The objective of this work is to conduct flow assurance analyses for optimum transportation of gas through pipelines for use in CNG vehicles in Nigeria. Port Harcourt – Owerri – Onitsha expressway is used as case. The work is for a pipeline network that would be laid from a gas treatment plant about 10km off the Port Harcourt - Owerri – Onitsha expressway to the five CNG refueling stations installed along the route for refilling the CNG vehicles. Flow assurance analyses include analyses on: condensate drop-out prevention; hydrate formation prevention; erosion prevention; slug formation tendency; and leak detection. They are performed to ensure that solids or liquids do not deposit in the pipeline. Condensate drop-out prevention analysis is conducted to determine the conditions within which hydrocarbon liquids would not form in the pipeline during the transportation of the gas.

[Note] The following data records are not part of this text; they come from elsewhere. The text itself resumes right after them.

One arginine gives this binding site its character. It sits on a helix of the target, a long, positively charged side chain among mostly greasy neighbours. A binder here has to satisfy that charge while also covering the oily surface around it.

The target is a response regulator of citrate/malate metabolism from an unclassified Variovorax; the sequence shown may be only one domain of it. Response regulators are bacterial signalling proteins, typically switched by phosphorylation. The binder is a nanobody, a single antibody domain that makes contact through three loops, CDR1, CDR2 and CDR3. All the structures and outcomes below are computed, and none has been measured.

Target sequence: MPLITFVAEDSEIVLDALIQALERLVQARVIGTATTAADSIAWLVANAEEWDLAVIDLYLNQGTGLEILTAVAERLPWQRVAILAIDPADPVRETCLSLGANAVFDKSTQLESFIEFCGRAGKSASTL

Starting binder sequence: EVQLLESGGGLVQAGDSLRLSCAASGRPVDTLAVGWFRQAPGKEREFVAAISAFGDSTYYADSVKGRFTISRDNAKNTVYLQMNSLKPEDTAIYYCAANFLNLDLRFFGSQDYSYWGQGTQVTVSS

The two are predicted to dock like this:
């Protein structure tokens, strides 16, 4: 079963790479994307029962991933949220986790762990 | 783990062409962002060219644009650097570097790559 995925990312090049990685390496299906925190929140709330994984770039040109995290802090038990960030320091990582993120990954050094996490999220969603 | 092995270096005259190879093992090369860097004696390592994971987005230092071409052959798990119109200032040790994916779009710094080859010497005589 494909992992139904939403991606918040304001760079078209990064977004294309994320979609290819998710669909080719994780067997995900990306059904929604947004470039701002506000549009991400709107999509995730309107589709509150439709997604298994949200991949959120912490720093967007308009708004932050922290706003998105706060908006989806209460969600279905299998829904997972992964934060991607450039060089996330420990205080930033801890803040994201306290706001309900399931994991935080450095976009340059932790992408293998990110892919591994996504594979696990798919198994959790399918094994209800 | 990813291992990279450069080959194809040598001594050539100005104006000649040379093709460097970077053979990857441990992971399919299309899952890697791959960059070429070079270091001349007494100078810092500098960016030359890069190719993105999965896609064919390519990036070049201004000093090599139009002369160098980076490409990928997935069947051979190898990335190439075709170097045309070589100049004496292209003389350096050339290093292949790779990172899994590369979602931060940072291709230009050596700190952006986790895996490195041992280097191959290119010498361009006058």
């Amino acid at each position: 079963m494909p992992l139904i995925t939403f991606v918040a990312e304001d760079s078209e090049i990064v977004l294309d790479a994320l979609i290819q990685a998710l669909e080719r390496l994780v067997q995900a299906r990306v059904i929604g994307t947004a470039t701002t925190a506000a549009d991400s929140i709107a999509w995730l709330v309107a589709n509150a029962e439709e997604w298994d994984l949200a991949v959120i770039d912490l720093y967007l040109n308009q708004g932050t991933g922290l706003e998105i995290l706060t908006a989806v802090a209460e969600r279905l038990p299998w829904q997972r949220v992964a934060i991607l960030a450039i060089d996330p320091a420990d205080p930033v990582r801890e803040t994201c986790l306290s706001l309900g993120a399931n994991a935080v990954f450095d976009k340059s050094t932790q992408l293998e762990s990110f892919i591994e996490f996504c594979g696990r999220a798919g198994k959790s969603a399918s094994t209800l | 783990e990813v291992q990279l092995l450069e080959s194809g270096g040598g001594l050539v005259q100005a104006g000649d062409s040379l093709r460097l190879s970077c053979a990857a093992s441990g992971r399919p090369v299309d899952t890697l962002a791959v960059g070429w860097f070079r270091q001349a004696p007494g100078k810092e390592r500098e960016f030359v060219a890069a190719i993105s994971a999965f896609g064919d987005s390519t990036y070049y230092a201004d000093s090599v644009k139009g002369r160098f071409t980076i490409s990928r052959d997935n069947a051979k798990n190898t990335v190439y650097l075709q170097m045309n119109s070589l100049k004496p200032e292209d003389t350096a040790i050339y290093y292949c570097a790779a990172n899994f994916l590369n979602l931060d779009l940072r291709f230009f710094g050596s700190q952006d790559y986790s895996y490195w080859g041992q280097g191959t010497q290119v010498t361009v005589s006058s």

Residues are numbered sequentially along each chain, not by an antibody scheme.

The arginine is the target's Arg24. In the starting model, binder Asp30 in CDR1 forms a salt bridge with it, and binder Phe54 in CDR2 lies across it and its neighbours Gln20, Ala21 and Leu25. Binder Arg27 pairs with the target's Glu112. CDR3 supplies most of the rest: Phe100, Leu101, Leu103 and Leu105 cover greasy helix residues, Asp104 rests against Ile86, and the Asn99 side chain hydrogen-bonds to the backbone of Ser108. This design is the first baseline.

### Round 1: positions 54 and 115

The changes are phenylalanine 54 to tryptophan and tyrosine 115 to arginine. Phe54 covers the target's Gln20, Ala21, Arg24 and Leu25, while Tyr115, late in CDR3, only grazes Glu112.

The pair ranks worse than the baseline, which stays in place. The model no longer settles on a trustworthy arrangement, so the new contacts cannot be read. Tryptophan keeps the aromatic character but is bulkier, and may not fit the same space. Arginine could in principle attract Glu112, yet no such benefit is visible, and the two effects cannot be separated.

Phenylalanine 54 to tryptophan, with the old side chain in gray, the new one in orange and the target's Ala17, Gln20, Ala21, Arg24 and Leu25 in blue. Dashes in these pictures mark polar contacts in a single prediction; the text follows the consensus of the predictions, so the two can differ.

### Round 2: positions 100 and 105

Hydrate formation is checked to establish the temperatures and pressures at which hydrate would not deposit in the pipeline. Erosion prevention analysis is performed to determine the velocity profile above which erosion cannot occur in the pipe. Slug formation tendency is evaluated to ensure that slugs do not form in the pipe. Pipeline leak is also checked by generating pressure profile that would govern the flow of gas in the pipe and help determine any possible leak of gas from the pipeline. The results of the analyses indicate that: liquid drop-out will not occur in the pipe if the temperature of the gas does not go below 65.73°F; once the temperature and pressure of the gas remain outside the hydrate curve, hydrate will not form in the pipe; the velocity profile along the pipe length is far higher than the erosional velocity therefore the possibility of erosion occurring in the pipe is highly minimal; slugs cannot form in the pipe since the fluid remains in single phase throughout the transportation in the pipe; with the pressure profile generated; leak detection is made easy by installing five pressure gauges at different lengths of the pipe and recording the expected pressures at these lengths. It is further observed from the work that these flow assurance parameters and tests are highly indispensable in gas transportation as the results of the analyses help the engineer to apply all precautionary measures to ensure that solids or liquids do not deposit in the pipeline. Recommendations are also made for the optimum operating conditions based on the flow assurance analyses.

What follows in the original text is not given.